**THE TASK**
Output every line of the data exactly as it appears.

**RAW DATA**
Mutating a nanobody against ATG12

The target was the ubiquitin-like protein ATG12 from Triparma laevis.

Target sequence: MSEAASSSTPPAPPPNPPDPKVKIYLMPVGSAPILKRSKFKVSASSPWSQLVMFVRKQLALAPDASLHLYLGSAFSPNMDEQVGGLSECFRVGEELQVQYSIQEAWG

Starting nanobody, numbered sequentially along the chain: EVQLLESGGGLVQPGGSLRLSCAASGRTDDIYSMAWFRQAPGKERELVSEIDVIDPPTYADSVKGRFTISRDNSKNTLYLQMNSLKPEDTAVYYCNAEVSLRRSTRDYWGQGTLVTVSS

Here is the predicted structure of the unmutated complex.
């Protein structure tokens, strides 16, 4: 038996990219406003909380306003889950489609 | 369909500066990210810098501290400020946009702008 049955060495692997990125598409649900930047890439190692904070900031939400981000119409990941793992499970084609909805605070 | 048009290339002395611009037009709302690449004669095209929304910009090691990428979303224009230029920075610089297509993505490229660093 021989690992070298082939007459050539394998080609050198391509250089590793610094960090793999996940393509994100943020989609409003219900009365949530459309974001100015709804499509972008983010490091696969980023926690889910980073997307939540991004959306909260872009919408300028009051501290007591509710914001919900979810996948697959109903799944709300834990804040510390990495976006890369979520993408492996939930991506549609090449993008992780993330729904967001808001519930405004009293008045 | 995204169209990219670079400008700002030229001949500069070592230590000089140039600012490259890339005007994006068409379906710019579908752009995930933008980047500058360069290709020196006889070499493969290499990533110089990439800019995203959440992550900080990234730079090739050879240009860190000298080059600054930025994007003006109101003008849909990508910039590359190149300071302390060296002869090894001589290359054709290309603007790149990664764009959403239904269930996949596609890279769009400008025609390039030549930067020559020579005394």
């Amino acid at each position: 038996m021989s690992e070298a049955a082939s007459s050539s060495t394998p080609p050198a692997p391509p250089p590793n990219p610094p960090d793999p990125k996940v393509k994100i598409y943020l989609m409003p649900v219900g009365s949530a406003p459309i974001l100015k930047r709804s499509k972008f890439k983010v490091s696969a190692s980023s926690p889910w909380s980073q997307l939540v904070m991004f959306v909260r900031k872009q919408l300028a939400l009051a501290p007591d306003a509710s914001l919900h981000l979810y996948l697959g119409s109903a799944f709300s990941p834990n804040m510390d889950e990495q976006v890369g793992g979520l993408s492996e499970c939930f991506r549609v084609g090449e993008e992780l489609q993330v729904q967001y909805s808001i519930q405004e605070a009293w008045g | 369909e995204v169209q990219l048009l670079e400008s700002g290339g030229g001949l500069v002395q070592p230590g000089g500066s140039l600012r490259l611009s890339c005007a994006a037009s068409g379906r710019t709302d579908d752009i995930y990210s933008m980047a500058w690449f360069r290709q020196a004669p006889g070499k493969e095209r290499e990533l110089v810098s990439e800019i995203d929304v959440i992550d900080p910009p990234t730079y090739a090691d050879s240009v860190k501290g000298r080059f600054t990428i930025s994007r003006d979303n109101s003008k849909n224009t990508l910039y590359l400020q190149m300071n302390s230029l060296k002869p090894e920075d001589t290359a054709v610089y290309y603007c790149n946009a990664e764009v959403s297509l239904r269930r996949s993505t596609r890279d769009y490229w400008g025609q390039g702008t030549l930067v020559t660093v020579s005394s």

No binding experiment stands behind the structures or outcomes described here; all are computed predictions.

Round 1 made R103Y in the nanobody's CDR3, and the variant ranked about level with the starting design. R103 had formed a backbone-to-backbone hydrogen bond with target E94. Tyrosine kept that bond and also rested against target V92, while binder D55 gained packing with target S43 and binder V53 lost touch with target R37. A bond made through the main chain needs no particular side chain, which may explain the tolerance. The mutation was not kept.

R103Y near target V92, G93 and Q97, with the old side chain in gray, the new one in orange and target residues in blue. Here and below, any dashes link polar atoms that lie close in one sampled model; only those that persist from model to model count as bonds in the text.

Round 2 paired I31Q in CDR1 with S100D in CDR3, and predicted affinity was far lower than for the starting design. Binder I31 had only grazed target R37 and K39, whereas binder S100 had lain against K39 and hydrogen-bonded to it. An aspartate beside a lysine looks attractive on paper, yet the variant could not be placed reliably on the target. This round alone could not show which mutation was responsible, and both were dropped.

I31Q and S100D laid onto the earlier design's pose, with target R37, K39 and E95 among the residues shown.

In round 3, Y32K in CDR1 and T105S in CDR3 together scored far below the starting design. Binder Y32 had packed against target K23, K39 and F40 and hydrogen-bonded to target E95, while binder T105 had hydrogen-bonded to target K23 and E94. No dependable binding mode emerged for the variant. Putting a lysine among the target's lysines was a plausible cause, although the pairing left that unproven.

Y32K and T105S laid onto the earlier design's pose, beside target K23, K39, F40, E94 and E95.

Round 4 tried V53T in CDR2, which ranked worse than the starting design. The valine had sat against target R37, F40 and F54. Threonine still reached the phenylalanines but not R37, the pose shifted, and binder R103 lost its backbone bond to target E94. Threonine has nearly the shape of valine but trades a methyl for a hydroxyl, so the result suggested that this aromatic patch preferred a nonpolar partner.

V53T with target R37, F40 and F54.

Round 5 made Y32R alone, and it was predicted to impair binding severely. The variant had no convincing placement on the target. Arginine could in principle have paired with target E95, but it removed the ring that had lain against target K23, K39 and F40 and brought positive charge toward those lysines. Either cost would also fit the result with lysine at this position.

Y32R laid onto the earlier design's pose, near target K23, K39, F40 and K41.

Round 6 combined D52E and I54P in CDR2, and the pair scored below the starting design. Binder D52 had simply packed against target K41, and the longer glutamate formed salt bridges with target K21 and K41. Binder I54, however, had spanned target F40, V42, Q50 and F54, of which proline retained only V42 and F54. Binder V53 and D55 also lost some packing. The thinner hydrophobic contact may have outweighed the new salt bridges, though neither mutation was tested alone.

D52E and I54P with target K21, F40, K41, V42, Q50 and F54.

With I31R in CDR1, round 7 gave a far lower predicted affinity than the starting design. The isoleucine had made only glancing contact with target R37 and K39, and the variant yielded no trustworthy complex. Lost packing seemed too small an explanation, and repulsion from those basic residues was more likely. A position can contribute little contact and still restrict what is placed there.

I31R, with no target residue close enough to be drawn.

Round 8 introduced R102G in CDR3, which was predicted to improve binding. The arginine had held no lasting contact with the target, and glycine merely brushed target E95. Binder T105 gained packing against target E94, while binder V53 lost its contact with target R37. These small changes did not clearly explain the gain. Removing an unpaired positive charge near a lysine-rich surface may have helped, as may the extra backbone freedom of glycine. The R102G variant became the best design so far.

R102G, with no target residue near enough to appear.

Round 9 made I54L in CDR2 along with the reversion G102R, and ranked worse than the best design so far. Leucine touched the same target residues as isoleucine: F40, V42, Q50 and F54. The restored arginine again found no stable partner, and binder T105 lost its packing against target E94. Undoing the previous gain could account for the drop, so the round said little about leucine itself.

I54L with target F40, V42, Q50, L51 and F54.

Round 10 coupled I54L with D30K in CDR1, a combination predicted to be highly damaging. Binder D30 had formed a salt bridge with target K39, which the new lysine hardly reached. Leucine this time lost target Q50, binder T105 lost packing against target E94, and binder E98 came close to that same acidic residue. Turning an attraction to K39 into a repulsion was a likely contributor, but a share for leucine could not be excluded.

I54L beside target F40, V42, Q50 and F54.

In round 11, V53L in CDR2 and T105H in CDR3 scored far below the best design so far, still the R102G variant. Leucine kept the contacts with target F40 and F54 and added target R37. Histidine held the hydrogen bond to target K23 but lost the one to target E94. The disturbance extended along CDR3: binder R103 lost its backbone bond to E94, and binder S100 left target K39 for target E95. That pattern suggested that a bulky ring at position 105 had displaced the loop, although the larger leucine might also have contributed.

**TASK RESULT**
Mutating a nanobody against ATG12

The target was the ubiquitin-like protein ATG12 from Triparma laevis.

Target sequence: MSEAASSSTPPAPPPNPPDPKVKIYLMPVGSAPILKRSKFKVSASSPWSQLVMFVRKQLALAPDASLHLYLGSAFSPNMDEQVGGLSECFRVGEELQVQYSIQEAWG

Starting nanobody, numbered sequentially along the chain: EVQLLESGGGLVQPGGSLRLSCAASGRTDDIYSMAWFRQAPGKERELVSEIDVIDPPTYADSVKGRFTISRDNSKNTLYLQMNSLKPEDTAVYYCNAEVSLRRSTRDYWGQGTLVTVSS

Here is the predicted structure of the unmutated complex.
């Protein structure tokens, strides 16, 4: 038996990219406003909380306003889950489609 | 369909500066990210810098501290400020946009702008 049955060495692997990125598409649900930047890439190692904070900031939400981000119409990941793992499970084609909805605070 | 048009290339002395611009037009709302690449004669095209929304910009090691990428979303224009230029920075610089297509993505490229660093 021989690992070298082939007459050539394998080609050198391509250089590793610094960090793999996940393509994100943020989609409003219900009365949530459309974001100015709804499509972008983010490091696969980023926690889910980073997307939540991004959306909260872009919408300028009051501290007591509710914001919900979810996948697959109903799944709300834990804040510390990495976006890369979520993408492996939930991506549609090449993008992780993330729904967001808001519930405004009293008045 | 995204169209990219670079400008700002030229001949500069070592230590000089140039600012490259890339005007994006068409379906710019579908752009995930933008980047500058360069290709020196006889070499493969290499990533110089990439800019995203959440992550900080990234730079090739050879240009860190000298080059600054930025994007003006109101003008849909990508910039590359190149300071302390060296002869090894001589290359054709290309603007790149990664764009959403239904269930996949596609890279769009400008025609390039030549930067020559020579005394």
């Amino acid at each position: 038996m021989s690992e070298a049955a082939s007459s050539s060495t394998p080609p050198a692997p391509p250089p590793n990219p610094p960090d793999p990125k996940v393509k994100i598409y943020l989609m409003p649900v219900g009365s949530a406003p459309i974001l100015k930047r709804s499509k972008f890439k983010v490091s696969a190692s980023s926690p889910w909380s980073q997307l939540v904070m991004f959306v909260r900031k872009q919408l300028a939400l009051a501290p007591d306003a509710s914001l919900h981000l979810y996948l697959g119409s109903a799944f709300s990941p834990n804040m510390d889950e990495q976006v890369g793992g979520l993408s492996e499970c939930f991506r549609v084609g090449e993008e992780l489609q993330v729904q967001y909805s808001i519930q405004e605070a009293w008045g | 369909e995204v169209q990219l048009l670079e400008s700002g290339g030229g001949l500069v002395q070592p230590g000089g500066s140039l600012r490259l611009s890339c005007a994006a037009s068409g379906r710019t709302d579908d752009i995930y990210s933008m980047a500058w690449f360069r290709q020196a004669p006889g070499k493969e095209r290499e990533l110089v810098s990439e800019i995203d929304v959440i992550d900080p910009p990234t730079y090739a090691d050879s240009v860190k501290g000298r080059f600054t990428i930025s994007r003006d979303n109101s003008k849909n224009t990508l910039y590359l400020q190149m300071n302390s230029l060296k002869p090894e920075d001589t290359a054709v610089y290309y603007c790149n946009a990664e764009v959403s297509l239904r269930r996949s993505t596609r890279d769009y490229w400008g025609q390039g702008t030549l930067v020559t660093v020579s005394s």

No binding experiment stands behind the structures or outcomes described here; all are computed predictions.

Round 1 made R103Y in the nanobody's CDR3, and the variant ranked about level with the starting design. R103 had formed a backbone-to-backbone hydrogen bond with target E94. Tyrosine kept that bond and also rested against target V92, while binder D55 gained packing with target S43 and binder V53 lost touch with target R37. A bond made through the main chain needs no particular side chain, which may explain the tolerance. The mutation was not kept.

R103Y near target V92, G93 and Q97, with the old side chain in gray, the new one in orange and target residues in blue. Here and below, any dashes link polar atoms that lie close in one sampled model; only those that persist from model to model count as bonds in the text.

Round 2 paired I31Q in CDR1 with S100D in CDR3, and predicted affinity was far lower than for the starting design. Binder I31 had only grazed target R37 and K39, whereas binder S100 had lain against K39 and hydrogen-bonded to it. An aspartate beside a lysine looks attractive on paper, yet the variant could not be placed reliably on the target. This round alone could not show which mutation was responsible, and both were dropped.

I31Q and S100D laid onto the earlier design's pose, with target R37, K39 and E95 among the residues shown.

In round 3, Y32K in CDR1 and T105S in CDR3 together scored far below the starting design. Binder Y32 had packed against target K23, K39 and F40 and hydrogen-bonded to target E95, while binder T105 had hydrogen-bonded to target K23 and E94. No dependable binding mode emerged for the variant. Putting a lysine among the target's lysines was a plausible cause, although the pairing left that unproven.

Y32K and T105S laid onto the earlier design's pose, beside target K23, K39, F40, E94 and E95.

Round 4 tried V53T in CDR2, which ranked worse than the starting design. The valine had sat against target R37, F40 and F54. Threonine still reached the phenylalanines but not R37, the pose shifted, and binder R103 lost its backbone bond to target E94. Threonine has nearly the shape of valine but trades a methyl for a hydroxyl, so the result suggested that this aromatic patch preferred a nonpolar partner.

V53T with target R37, F40 and F54.

Round 5 made Y32R alone, and it was predicted to impair binding severely. The variant had no convincing placement on the target. Arginine could in principle have paired with target E95, but it removed the ring that had lain against target K23, K39 and F40 and brought positive charge toward those lysines. Either cost would also fit the result with lysine at this position.

Y32R laid onto the earlier design's pose, near target K23, K39, F40 and K41.

Round 6 combined D52E and I54P in CDR2, and the pair scored below the starting design. Binder D52 had simply packed against target K41, and the longer glutamate formed salt bridges with target K21 and K41. Binder I54, however, had spanned target F40, V42, Q50 and F54, of which proline retained only V42 and F54. Binder V53 and D55 also lost some packing. The thinner hydrophobic contact may have outweighed the new salt bridges, though neither mutation was tested alone.

D52E and I54P with target K21, F40, K41, V42, Q50 and F54.

With I31R in CDR1, round 7 gave a far lower predicted affinity than the starting design. The isoleucine had made only glancing contact with target R37 and K39, and the variant yielded no trustworthy complex. Lost packing seemed too small an explanation, and repulsion from those basic residues was more likely. A position can contribute little contact and still restrict what is placed there.

I31R, with no target residue close enough to be drawn.

Round 8 introduced R102G in CDR3, which was predicted to improve binding. The arginine had held no lasting contact with the target, and glycine merely brushed target E95. Binder T105 gained packing against target E94, while binder V53 lost its contact with target R37. These small changes did not clearly explain the gain. Removing an unpaired positive charge near a lysine-rich surface may have helped, as may the extra backbone freedom of glycine. The R102G variant became the best design so far.

R102G, with no target residue near enough to appear.

Round 9 made I54L in CDR2 along with the reversion G102R, and ranked worse than the best design so far. Leucine touched the same target residues as isoleucine: F40, V42, Q50 and F54. The restored arginine again found no stable partner, and binder T105 lost its packing against target E94. Undoing the previous gain could account for the drop, so the round said little about leucine itself.

I54L with target F40, V42, Q50, L51 and F54.

Round 10 coupled I54L with D30K in CDR1, a combination predicted to be highly damaging. Binder D30 had formed a salt bridge with target K39, which the new lysine hardly reached. Leucine this time lost target Q50, binder T105 lost packing against target E94, and binder E98 came close to that same acidic residue. Turning an attraction to K39 into a repulsion was a likely contributor, but a share for leucine could not be excluded.

I54L beside target F40, V42, Q50 and F54.

In round 11, V53L in CDR2 and T105H in CDR3 scored far below the best design so far, still the R102G variant. Leucine kept the contacts with target F40 and F54 and added target R37. Histidine held the hydrogen bond to target K23 but lost the one to target E94. The disturbance extended along CDR3: binder R103 lost its backbone bond to E94, and binder S100 left target K39 for target E95. That pattern suggested that a bulky ring at position 105 had displaced the loop, although the larger leucine might also have contributed.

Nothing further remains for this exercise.